In contrast, Colorado, the birthplace of legalized recreational weed, continues to struggle with expunging marijuana criminal convictions because the effort has largely fallen on local prosecutors and courts, according to Denver District Attorney Beth McCann.
“If it were done at the statewide level that would make it much easier,” she said.
Denver, for instance, recently tried to streamline the process through legal aid clinics and outreach, but just 425 out of its 13,000 people with eligible marijuana convictions applied for expungement.
Yet everything from immigration issues, technology and legal nuances seem to make undoing years of discriminatory law enforcement challenging, whether it’s automated or not, McCann said.
“We’re trying to make it as easy as possible…but we’re kind of disappointed,” she said.
Ending police bias?
While marijuana legalization has reduced the overall number of marijuana arrests in legal pot states, people of color are still being targeted by police, the USA TODAY Network reported.
In Colorado, which in 2012 became the first state to legalize marijuana, the total number of marijuana arrests decreased by 52 percent between 2012 and 2017, from 12,709 to 6,153, according to state statistics.
But at the same time, the marijuana arrest rate for African-Americans – 233 per 100,000 – was nearly double that of whites in 2017, and that's in a state that's 84 percent white.
Denver DA McCann wasn’t familiar with the statewide arrest data but cited the recent community outreach as part of ongoing efforts to address discrimination.
“We certainly are aware of the disproportionate impact on communities of color of the entire criminal justice system and that’s something that we’re working on in my office,” she said.
Meanwhile in Washington, D.C., where marijuana is legal, a black person is 11 times more likely than a white person to be arrested for public consumption of marijuana.
One change in New York’s decriminalization bill, however, seeks to addresses concerns about higher rates of black and Latino arrests tied to smoking marijuana in public.
Currently, many low-level possession arrests involved misdemeanor charges filed in connection to burning marijuana in public.
In addition to reducing it to a violation, the new legislation would handle public marijuana smoking more like cigarettes, cigars and vaping.
Specifically, it adds marijuana to the definition of “smoking” under the Public Health Law that prohibits smoking tobacco in bars, restaurants, offices and other public spaces.
Some groups said decriminalization won't go far enough to end the historical racial bias.
“This legislation fails to address the disparate and racist enforcement of marijuana possession laws or any of the collateral consequences created by prohibition that almost exclusively impact black and Latinx communities," the Legal Aid Society said in a statement June 21.
But lawmakers said the bill is a positive step.

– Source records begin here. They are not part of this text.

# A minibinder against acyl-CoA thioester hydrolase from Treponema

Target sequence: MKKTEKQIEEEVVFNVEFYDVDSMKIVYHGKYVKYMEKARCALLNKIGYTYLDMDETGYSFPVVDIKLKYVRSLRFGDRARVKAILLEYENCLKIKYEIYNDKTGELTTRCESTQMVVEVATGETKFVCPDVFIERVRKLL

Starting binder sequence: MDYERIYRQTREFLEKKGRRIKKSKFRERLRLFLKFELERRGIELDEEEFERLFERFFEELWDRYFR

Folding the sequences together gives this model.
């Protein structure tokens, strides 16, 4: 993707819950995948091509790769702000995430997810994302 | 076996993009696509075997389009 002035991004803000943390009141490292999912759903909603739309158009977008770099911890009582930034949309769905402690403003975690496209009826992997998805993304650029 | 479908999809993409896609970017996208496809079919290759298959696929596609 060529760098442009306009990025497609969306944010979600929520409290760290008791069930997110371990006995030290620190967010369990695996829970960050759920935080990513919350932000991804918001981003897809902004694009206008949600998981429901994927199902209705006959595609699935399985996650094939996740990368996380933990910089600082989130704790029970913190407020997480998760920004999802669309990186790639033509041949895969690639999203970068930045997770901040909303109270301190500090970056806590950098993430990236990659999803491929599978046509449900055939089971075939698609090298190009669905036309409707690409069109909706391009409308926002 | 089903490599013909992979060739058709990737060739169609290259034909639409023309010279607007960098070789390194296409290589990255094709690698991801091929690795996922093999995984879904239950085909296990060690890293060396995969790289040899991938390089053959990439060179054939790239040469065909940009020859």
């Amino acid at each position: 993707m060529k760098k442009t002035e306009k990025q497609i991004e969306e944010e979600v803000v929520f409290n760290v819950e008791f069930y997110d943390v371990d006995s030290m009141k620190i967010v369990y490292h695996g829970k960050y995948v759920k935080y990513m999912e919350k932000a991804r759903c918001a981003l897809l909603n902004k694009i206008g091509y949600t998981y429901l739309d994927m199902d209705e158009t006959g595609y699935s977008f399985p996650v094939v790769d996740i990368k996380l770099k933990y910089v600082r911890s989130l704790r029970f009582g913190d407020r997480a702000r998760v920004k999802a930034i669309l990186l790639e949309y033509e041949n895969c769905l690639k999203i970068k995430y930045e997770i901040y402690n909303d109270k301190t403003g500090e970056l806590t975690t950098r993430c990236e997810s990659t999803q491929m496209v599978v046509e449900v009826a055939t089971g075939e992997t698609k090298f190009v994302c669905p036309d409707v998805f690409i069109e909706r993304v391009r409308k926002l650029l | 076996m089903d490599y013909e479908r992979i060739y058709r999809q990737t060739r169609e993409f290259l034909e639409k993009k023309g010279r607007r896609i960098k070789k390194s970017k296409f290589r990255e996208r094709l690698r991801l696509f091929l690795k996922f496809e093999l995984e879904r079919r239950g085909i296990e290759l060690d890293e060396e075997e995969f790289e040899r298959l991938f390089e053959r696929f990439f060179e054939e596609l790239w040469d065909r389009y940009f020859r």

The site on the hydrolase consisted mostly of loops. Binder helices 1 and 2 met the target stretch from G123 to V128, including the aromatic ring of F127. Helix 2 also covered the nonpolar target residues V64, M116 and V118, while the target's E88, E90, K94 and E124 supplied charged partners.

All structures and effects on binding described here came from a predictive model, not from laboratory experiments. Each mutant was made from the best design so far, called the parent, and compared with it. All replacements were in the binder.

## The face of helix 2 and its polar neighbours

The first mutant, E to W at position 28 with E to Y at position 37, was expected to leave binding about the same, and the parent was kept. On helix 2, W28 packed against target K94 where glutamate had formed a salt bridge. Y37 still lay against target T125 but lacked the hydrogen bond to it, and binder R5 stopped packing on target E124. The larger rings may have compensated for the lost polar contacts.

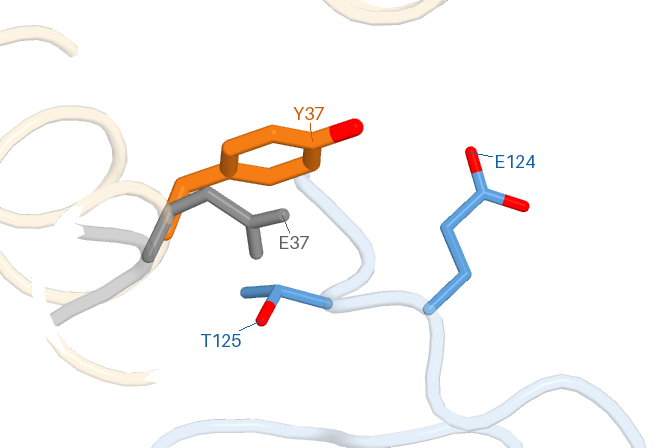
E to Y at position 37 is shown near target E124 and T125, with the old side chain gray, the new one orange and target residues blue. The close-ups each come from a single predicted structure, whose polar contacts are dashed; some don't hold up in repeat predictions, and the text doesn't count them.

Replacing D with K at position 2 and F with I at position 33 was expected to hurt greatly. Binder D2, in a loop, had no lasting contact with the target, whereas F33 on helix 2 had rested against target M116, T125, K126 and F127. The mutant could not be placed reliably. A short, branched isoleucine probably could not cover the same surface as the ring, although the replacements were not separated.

“More than 600,000 people in New York State have an arrest record for possessing small amounts of marijuana. The vast majority are persons of color,” Sen. Peter Harckham, D-South Salem, Westchester County, who supported the bill, but opposed legalization of recreational marijuana, said in a statement.
He said the bill "creates a process for those who have been convicted of possessing small amounts to have their records expunged or vacated, so they have access to higher education, employment opportunities and financial services.”